Tenho a chave para a porta do meu tema. Escrevo e choro a minha infância perdida; demoro-me comovidamente sobre os pormenores de pessoas e mobília da velha casa da província; evoco a felicidade de não ter direitos nem deveres, de ser livre por não saber pensar nem sentir - e esta evocação, se for bem feita como prosa e visões, vai despertar no meu leitor exatamente a emoção que eu senti, e que nada tinha com infância.
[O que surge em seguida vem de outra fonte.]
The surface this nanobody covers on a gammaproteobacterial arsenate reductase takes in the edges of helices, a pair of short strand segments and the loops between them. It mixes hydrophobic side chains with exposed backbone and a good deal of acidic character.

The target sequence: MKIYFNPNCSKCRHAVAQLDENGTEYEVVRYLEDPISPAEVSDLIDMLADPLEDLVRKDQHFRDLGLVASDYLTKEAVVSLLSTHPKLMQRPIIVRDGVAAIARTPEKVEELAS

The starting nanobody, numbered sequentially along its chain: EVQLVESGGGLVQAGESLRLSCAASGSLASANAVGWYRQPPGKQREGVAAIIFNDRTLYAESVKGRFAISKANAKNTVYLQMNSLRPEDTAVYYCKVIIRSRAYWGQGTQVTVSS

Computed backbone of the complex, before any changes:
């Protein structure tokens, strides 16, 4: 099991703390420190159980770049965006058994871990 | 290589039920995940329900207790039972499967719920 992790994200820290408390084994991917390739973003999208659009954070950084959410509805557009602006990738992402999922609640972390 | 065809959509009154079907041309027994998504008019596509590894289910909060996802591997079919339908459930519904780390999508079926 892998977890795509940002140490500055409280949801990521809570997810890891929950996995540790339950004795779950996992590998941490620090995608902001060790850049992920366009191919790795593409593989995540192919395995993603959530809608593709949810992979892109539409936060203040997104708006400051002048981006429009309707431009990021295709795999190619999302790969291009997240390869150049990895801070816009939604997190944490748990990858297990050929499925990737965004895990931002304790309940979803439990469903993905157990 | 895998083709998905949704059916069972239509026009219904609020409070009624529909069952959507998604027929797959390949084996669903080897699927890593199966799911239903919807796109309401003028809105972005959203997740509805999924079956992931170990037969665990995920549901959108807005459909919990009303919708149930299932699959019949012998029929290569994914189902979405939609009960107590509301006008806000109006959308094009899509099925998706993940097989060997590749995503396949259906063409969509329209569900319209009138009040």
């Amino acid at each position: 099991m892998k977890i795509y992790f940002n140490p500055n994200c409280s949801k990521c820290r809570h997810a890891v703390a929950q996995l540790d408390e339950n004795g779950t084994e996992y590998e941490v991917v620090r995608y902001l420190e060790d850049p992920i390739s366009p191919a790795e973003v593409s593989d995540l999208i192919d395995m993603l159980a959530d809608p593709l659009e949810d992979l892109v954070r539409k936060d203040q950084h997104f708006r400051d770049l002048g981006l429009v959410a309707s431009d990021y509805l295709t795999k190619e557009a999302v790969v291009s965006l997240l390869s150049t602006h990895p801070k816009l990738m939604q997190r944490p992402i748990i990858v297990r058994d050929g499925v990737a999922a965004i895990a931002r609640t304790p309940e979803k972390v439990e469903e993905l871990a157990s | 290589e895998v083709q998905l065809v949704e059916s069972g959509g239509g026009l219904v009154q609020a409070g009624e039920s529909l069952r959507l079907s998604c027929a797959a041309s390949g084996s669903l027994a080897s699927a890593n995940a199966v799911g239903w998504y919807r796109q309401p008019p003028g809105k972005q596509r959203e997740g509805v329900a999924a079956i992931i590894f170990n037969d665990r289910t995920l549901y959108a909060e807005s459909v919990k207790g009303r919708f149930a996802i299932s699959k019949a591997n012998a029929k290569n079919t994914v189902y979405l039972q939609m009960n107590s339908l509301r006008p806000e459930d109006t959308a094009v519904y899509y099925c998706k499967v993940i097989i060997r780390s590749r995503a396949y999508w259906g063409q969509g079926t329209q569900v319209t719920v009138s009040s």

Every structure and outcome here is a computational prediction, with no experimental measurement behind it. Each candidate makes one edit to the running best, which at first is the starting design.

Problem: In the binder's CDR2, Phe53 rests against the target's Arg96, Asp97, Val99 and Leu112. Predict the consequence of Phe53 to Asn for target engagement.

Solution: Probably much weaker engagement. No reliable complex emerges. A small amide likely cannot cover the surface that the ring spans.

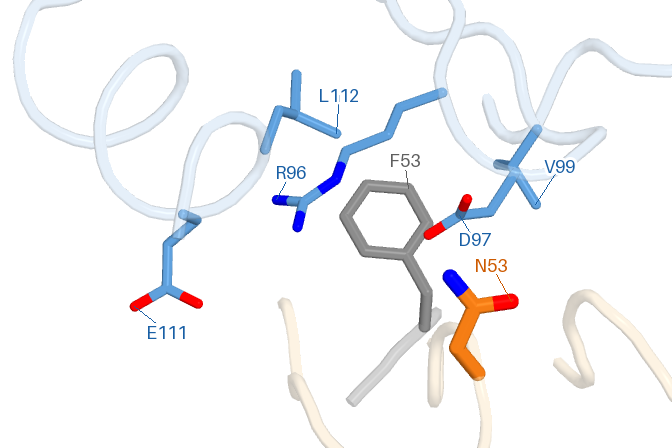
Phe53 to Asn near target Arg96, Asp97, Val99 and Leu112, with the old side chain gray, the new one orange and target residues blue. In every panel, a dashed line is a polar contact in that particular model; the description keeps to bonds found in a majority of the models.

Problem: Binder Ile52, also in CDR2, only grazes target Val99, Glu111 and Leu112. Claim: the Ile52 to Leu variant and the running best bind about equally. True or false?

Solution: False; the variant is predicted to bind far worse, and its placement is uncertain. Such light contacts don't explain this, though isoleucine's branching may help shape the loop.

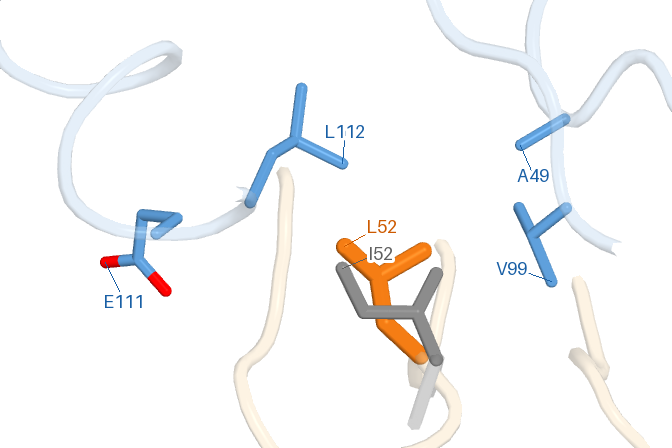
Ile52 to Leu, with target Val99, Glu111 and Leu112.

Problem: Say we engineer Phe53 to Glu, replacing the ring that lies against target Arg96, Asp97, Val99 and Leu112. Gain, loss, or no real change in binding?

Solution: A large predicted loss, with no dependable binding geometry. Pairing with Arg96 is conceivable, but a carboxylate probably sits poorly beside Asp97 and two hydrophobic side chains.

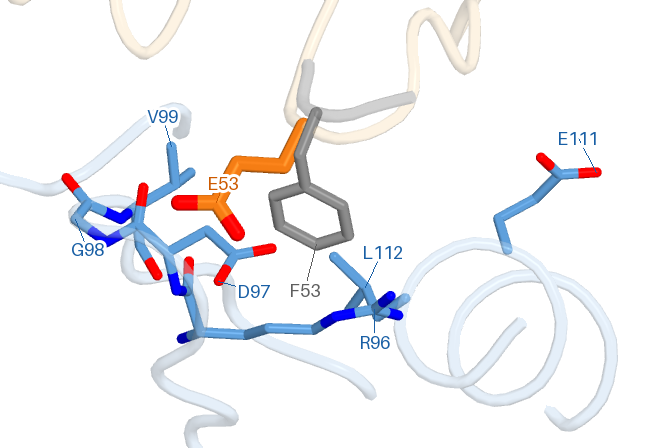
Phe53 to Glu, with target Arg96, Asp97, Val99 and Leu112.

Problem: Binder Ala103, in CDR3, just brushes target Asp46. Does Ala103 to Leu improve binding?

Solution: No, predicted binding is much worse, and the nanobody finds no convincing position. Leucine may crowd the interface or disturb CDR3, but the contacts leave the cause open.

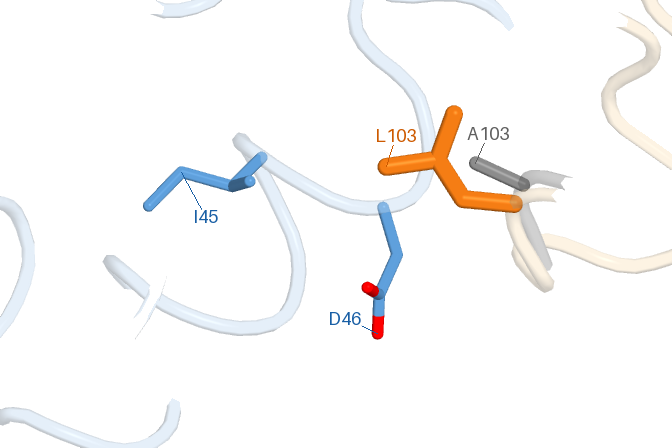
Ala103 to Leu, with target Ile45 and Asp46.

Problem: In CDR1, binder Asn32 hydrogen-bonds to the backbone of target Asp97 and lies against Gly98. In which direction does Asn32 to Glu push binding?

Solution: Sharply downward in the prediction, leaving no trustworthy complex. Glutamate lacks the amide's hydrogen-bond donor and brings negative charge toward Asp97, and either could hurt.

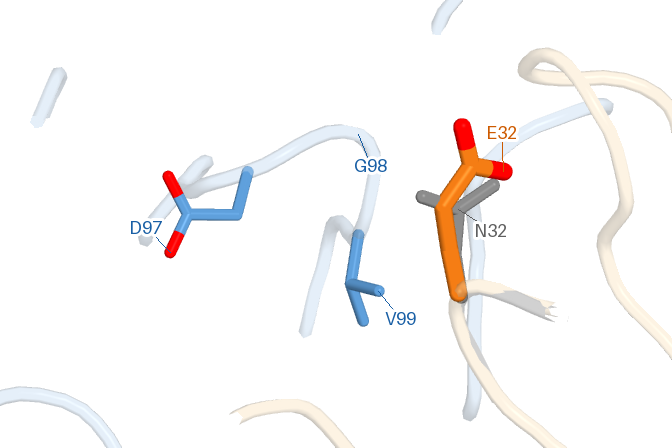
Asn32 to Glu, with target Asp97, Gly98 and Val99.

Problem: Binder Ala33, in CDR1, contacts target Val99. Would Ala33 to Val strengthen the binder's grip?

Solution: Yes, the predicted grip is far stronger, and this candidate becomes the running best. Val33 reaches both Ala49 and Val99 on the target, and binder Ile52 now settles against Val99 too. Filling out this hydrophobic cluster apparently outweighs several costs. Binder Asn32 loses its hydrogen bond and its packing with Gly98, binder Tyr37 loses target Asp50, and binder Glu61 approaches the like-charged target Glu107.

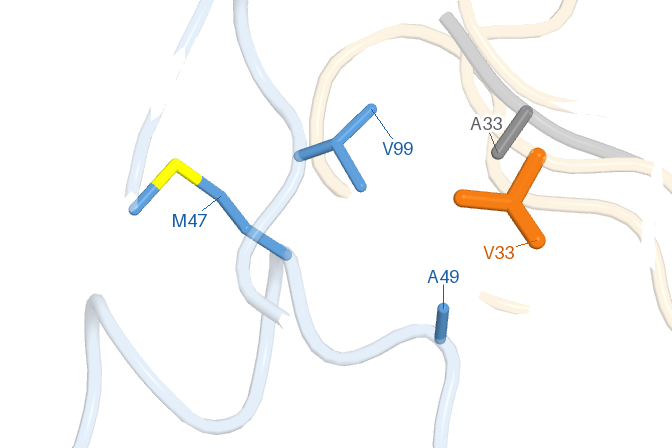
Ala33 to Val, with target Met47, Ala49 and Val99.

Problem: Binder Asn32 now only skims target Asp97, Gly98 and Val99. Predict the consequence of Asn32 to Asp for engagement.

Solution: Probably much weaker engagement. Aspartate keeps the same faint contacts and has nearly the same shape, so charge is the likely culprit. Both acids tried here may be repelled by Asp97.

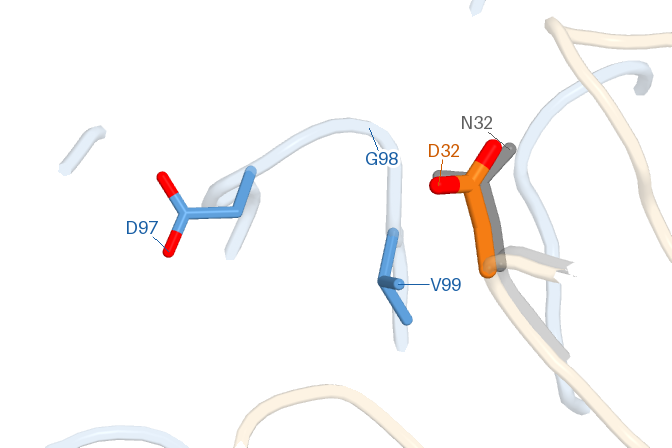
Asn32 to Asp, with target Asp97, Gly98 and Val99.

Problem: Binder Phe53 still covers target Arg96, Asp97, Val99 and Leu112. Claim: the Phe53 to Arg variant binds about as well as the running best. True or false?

Menti? Não, compreendi. Que a mentira, salvo a que é infantil e espontânea, e nasce da vontade de estar a sonhar, é tão-somente a noção da existência real dos outros e da necessidade de conformar a essa existência a nossa, que se não pode conformar a ela. A mentira é simplesmente a linguagem ideal da alma, pois, assim como nos servimos de palavras, que são sons articulados de uma maneira absurda, para em linguagem real traduzir os mais íntimos e sutis movimentos da emoção e do pensamento, que as palavras forçosamente não poderão nunca traduzir, assim nos servimos da mentira e da ficção para nos entendermos uns com os outros, o que, com a verdade, própria e intransmissível, se nunca poderia fazer.
A arte mente porque é social. E há só duas grandes formas de arte - uma que se dirige à nossa alma profunda, a outra que se dirige à nossa alma atenta. A primeira é poesia, o romance a segunda. A primeira começa a mentir na própria estrutura; a segunda começa a mentir na própria intenção. Uma pretende dar-nos a verdade por meio de linhas variadamente regradas, que mentem à inerência da fala; outra pretende dar-nos a verdade por uma realidade que todos sabemos bem que nunca houve.
Fingir é amar. Nem vejo nunca um lindo sorriso ou um olhar significativo que não medite, de repente, e seja de quem for o olhar ou o sorriso, qual é, no fundo da alma em cujo rosto se sorri ou olha, o estadista que nos quer comprar ou a prostituta que quer que a compremos. Mas o estadista que nos compra amou, ao menos, o comprar-nos; e a prostituta, a quem compremos, amou ao menos, o comprarmo-la. Não fugimos, por mais que queiramos, à fraternidade universal. Amamo-nos todos uns aos outros, e a mentira é o beijo que trocamos.

Trecho número 260 de "O Livro do Desassossego", de Fernando Pessoa.